If we do not have satifactory answers to these questions, then the risks outweigh any potential benefit that could be generated and therefore should not be taken. I am not convinced that these questions have adequately been answered. And the people in charge of looking for the answers are vested in the implementation of the technology itself, and should not be trusted.

Perhaps Dr. Ventner should curb his ego and exercise a little caution, lest he become the modern version of Victor Frankenstein.

1 Comments:

At 11:13 AM, Anonymous Roy said...

Great Post! While genetic science is a little out of my area of expertise, I am fascinated by the accomplishments and possiblities.

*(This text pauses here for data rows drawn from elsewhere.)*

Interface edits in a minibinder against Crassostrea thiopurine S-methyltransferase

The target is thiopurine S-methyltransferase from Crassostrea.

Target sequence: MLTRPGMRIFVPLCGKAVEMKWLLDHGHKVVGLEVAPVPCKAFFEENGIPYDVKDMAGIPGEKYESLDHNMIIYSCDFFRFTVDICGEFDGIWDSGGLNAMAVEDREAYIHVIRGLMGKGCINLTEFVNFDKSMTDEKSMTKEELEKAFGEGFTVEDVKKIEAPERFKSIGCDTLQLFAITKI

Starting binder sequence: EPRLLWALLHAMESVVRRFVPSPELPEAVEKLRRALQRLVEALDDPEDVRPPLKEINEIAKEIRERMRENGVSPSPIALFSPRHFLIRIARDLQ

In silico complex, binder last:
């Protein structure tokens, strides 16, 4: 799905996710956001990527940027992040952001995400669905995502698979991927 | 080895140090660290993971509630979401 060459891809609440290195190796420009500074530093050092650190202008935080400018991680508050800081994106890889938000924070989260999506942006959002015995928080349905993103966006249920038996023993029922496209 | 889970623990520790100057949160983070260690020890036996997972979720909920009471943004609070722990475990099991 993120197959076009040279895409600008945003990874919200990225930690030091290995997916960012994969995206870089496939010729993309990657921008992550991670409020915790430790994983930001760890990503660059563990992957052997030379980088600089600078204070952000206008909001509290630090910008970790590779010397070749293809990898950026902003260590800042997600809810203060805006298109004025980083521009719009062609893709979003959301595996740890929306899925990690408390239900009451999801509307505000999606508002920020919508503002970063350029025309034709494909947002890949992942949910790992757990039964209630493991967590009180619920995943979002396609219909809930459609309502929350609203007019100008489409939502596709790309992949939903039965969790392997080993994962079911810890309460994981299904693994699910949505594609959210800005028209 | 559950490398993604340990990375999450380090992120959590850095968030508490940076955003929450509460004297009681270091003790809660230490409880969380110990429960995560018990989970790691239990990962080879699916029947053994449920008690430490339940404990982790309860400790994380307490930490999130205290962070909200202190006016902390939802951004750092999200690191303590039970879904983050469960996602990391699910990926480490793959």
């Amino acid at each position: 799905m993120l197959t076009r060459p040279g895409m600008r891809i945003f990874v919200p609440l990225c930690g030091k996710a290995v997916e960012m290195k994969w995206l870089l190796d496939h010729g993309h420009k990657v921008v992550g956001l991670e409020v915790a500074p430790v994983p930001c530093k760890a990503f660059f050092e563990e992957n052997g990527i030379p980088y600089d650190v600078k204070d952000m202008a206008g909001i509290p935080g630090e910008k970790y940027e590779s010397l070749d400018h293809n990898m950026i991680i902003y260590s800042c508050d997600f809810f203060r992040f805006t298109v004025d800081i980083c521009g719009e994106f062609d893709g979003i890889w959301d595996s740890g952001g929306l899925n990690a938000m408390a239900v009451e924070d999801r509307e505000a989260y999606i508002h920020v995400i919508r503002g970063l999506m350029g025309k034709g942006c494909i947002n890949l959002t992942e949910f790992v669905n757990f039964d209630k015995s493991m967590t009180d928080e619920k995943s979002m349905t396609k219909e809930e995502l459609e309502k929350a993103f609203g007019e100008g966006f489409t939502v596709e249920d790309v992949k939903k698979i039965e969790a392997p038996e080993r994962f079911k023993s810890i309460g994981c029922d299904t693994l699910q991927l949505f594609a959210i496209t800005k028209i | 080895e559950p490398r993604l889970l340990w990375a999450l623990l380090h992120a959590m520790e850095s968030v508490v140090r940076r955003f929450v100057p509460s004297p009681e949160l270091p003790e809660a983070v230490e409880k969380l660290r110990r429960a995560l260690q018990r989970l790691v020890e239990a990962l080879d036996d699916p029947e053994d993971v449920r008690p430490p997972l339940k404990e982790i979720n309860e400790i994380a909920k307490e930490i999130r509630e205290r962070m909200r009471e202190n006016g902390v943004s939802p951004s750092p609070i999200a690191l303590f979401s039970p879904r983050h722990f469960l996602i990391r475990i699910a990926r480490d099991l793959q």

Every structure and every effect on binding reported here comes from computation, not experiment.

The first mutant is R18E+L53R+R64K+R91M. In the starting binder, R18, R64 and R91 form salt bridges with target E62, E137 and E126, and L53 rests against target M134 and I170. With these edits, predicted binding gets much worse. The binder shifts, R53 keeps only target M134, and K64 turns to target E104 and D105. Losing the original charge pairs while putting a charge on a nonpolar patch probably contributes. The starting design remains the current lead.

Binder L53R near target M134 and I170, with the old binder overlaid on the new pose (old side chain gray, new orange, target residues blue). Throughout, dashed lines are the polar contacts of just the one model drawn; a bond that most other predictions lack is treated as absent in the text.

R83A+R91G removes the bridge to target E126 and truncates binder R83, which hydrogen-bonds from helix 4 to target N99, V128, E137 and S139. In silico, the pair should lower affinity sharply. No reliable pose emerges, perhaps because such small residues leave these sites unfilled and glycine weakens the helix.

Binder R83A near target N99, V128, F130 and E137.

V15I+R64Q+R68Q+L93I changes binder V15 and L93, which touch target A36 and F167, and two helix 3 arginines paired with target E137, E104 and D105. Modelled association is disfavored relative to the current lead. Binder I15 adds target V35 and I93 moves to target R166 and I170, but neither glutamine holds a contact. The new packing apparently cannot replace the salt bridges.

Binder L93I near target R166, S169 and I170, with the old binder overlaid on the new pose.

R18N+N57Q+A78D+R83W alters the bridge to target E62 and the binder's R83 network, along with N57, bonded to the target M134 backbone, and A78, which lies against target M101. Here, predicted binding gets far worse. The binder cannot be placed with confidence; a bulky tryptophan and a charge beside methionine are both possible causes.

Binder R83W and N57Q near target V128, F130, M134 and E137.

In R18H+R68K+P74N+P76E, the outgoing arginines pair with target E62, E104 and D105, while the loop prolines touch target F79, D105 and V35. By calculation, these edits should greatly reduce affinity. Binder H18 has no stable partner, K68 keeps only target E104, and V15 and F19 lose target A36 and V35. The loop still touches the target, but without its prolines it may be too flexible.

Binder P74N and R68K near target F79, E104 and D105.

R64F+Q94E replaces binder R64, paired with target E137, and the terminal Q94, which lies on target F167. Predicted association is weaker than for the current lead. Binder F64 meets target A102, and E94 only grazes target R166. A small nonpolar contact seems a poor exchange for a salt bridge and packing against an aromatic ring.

Could this lead to the recreation of diosaurs? Or is he talking about creating entirely new species?

This Venter guy sounds like an ass. I must say that I am not surprised. It is scary to think of all the bad things that can happen. I just don't see how we can put the cat back in the bag. Perehaps if I was on the brink of greatness I would overlook the problems as well. We can only hope if there ever is a bio-terror attack, that it gets his ass first.